Pertschuk parses the story into four phases. First is the approach to settlement of state suits–from the earliest attempts by Mississippi Attorney General Mike Moore to recoup billions in Medicare costs from the industry to the exchanges and deal-making in building a coalition of antitobacco forces. Second, he discusses the June 20, 1997, settlement itself, complete with behind-the-scenes maneuvering by various coalition leaders to scuttle or strengthen it along the way. Next he discusses the rise–and fall–of the McCain bill the following year. (That bill would have strengthened public health provisions of the settlement, but it fell three votes short of the sixty necessary in the Senate to bring it to a vote.) Last, he turns to lessons of the settlement and its aftermath.

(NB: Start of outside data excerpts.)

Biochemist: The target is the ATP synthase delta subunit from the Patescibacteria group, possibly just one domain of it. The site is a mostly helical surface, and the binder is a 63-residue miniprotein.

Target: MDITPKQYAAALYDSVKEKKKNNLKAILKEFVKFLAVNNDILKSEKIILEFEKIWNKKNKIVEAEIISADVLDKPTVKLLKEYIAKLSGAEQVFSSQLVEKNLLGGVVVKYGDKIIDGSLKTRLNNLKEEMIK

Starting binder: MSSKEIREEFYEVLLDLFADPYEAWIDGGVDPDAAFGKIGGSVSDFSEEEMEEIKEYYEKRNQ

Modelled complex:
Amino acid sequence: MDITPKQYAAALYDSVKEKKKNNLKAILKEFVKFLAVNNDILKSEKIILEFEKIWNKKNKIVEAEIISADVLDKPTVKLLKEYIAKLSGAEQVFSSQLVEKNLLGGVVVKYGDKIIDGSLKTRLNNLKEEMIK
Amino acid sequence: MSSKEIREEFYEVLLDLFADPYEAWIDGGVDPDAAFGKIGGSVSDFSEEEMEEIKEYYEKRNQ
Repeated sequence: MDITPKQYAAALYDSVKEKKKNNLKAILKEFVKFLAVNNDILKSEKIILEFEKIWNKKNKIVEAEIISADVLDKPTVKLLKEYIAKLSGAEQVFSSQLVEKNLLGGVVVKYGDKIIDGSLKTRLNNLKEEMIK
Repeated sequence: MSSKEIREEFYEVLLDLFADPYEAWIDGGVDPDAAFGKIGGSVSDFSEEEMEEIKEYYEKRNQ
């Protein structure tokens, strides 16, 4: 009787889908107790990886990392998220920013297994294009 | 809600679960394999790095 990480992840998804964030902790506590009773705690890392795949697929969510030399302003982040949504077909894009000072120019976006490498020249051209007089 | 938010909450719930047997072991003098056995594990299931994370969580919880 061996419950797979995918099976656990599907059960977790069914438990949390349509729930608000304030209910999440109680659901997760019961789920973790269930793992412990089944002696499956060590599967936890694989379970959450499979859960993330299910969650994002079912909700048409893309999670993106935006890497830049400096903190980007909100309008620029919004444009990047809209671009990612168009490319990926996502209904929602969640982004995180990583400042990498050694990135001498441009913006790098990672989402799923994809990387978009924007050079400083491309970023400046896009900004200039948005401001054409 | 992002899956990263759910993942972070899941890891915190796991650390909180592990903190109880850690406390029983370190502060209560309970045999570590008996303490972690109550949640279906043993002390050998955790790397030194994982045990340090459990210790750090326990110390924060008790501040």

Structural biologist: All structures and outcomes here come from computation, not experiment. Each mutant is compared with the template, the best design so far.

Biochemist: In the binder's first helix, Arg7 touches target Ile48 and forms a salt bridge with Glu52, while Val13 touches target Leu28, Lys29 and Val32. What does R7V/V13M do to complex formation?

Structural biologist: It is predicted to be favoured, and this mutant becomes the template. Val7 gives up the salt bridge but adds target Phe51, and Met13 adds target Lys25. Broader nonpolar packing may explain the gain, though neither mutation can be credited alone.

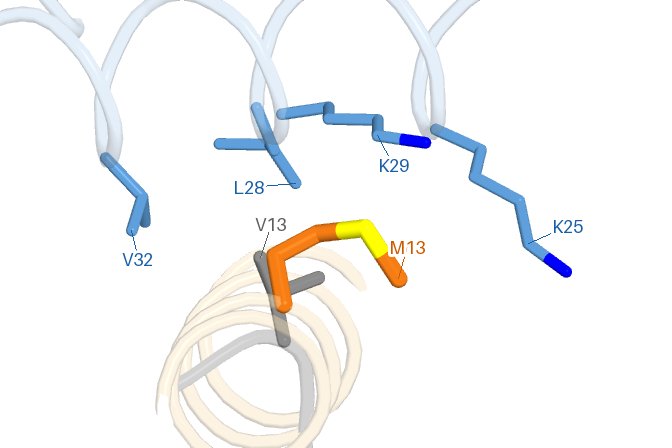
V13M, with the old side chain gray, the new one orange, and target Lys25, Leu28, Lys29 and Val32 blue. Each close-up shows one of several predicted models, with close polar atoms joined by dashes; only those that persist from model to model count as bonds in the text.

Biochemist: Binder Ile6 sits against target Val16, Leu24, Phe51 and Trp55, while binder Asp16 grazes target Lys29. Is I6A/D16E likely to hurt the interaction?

While acknowledging significant gains, Pertschuk also notes that "as of this writing, only six states have met or come close to the Centers for Disease Control guidelines for a minimally adequate state [tobacco control] program, and only fifteen states have allocated more than half of what CDC has set at a minimum." He concludes that "the collective leadership of the tobacco control movement, heroes all, nonetheless blew the opportunity of a lifetime."